Piątek
20.01.2023
nr 020 (6382 )
ISSN 1734-6827

Wiedza i edukacja



Temat: Wykluczenie z koła łowieckiego za niekoleżeństwo

Autor: trucizna  godzina: 08:56
August A jakie miał inne wyjście ? To całe Koło TO FOLWARK PRYWATNY ? Faktycznie można ich było olać i poszukać innego Koła Nie uważasz jednak, że takie postępowanie tylko krzewi jeszcze bardziej tą patologię ? Oni tylko czekają jak zrezygnujesz . Otóż nie . Qrestwo trzeba wypalać do gołej ziemi wszelkimi dostępnymi metodami. Niech cały świat wie co się tam dzieje Pamiętaj . Ludzi takich których co cokolwiek obchodzi co dzieje się w Kole jest kilka procent . Reszta to bydło składkowe cieszące się z tego, że dostanie odstrzał .
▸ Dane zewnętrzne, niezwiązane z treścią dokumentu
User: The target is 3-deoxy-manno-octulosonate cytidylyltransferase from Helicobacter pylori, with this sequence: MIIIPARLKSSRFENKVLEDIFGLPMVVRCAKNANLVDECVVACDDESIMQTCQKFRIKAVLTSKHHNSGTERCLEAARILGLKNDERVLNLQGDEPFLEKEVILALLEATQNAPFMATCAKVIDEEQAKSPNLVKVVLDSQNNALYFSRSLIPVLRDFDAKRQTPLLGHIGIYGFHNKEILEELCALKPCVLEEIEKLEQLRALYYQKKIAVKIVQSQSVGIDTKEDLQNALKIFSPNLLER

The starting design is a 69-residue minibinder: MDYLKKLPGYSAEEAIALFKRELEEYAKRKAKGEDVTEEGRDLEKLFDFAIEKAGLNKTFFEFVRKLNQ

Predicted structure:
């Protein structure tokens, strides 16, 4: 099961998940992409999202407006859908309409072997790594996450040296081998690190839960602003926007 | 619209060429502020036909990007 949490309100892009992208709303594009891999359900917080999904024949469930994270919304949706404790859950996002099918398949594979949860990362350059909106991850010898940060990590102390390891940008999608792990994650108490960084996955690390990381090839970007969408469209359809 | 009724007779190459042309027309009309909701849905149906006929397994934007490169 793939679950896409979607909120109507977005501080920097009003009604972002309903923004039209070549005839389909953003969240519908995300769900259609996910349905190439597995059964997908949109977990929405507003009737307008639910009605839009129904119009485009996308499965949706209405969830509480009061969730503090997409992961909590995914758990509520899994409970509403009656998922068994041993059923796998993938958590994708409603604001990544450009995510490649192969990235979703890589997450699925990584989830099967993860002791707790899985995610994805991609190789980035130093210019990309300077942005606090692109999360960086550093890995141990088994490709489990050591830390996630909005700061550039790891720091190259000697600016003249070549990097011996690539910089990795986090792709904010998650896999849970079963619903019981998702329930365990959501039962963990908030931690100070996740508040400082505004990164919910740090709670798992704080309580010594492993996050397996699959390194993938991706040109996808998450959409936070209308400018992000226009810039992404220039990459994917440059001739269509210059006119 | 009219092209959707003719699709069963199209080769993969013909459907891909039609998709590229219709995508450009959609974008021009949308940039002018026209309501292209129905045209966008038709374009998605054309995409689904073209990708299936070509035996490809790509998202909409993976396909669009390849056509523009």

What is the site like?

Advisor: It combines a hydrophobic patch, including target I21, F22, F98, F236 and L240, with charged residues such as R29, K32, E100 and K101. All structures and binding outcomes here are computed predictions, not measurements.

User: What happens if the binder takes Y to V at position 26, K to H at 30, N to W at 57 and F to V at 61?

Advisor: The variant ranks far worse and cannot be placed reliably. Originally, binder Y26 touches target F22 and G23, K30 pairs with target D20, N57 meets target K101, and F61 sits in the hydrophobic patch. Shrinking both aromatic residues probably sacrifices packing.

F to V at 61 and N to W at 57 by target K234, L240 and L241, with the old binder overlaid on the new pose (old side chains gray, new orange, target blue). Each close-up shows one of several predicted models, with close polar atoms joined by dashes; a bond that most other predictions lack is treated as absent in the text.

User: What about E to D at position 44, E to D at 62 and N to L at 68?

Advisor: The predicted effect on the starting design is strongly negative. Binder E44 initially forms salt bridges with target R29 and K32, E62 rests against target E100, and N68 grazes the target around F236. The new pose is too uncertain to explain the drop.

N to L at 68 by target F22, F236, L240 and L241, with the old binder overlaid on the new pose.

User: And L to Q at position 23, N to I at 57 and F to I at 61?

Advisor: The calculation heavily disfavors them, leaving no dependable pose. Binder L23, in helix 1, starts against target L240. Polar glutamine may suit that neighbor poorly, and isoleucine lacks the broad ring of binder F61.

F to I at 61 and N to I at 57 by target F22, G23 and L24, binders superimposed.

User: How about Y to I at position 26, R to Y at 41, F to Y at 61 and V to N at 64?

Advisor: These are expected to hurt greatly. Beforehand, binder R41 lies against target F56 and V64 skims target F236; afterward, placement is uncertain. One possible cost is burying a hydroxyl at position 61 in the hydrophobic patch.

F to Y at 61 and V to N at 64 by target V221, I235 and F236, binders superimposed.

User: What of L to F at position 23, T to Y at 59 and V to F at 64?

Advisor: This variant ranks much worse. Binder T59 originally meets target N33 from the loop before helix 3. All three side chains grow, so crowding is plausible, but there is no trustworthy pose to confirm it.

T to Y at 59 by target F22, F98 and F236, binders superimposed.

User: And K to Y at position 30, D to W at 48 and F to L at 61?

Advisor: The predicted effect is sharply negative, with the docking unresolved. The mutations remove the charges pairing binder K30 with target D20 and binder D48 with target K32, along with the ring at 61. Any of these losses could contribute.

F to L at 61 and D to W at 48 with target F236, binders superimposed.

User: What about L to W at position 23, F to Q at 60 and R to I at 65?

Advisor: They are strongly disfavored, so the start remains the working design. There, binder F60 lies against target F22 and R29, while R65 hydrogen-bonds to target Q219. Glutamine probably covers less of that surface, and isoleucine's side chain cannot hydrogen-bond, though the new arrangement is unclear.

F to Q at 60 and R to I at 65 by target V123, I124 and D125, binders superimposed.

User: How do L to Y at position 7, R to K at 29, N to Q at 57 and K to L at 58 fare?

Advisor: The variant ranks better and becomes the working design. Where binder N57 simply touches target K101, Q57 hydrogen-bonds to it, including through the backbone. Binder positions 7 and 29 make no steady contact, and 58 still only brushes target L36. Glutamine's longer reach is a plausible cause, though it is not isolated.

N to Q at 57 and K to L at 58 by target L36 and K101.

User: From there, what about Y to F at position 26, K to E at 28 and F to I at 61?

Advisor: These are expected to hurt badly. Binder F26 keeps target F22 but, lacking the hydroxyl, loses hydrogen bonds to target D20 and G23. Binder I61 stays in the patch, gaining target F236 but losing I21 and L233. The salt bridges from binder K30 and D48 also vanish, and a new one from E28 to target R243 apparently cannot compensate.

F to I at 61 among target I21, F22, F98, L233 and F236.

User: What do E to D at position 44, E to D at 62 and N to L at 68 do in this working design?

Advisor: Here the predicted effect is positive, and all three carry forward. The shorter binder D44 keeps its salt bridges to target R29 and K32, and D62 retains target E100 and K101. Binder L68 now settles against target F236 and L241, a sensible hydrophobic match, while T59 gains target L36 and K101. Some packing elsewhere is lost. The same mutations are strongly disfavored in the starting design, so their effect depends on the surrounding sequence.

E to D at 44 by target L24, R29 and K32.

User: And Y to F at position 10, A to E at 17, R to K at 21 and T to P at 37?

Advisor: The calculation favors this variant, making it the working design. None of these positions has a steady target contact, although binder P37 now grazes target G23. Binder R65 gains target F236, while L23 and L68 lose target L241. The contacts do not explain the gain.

Autor: August  godzina: 09:36
Trucizna Proponuję jednak trzymania się moim zdaniem bardzo niefortunnie użytego zwrotu językowego - honor - w tym konkretnym przypadku. Jeśli uważasz, że czterokrotne odwołanie się przez niego z sukcesem - od decyzji o wywaleniu z koła - jest tym wypalaniem patologii białym żelazem. To mnie wypada i Tobie życzyć takich sukcesów.

Autor: trucizna  godzina: 10:56
Rozumiem że wg. ciebie pojęcie honoru ma dotyczyć tylko jego . Natomiast te świnie, które jak się okazuje wywalają go po raz kolejny bezpodstawnie z honoru są zwolnione . Tak wygląda honor w pojęciu PZŁ Świnia bezpodstawnie może cie wywalić za cichy chód, a ty HONOROWO masz się z tym zgodzić . Bierut wiecznie żywy . Dla świni nie można być honorowym . Świnię trzeba walić w ryj

Autor: August  godzina: 11:19
Trucizna Czterokrotnie wchodził honorowo / chyba jednak z zamiarem uboju / do chlewiku pełnych świń. No i ten jego ubój ‘’ zapewne rytualny’’ tych świń jak chyba i Ty doczytujesz , jednak się nie powiódł. Postanowił Tu teraz szlachtować świnię o Nicku August . Będąc w sytuacji, że się teraz wszyscy o niego biją. Jedni się biją - jak pozbyć się go z koła - inni się biją jak go nie przyjąć do koła.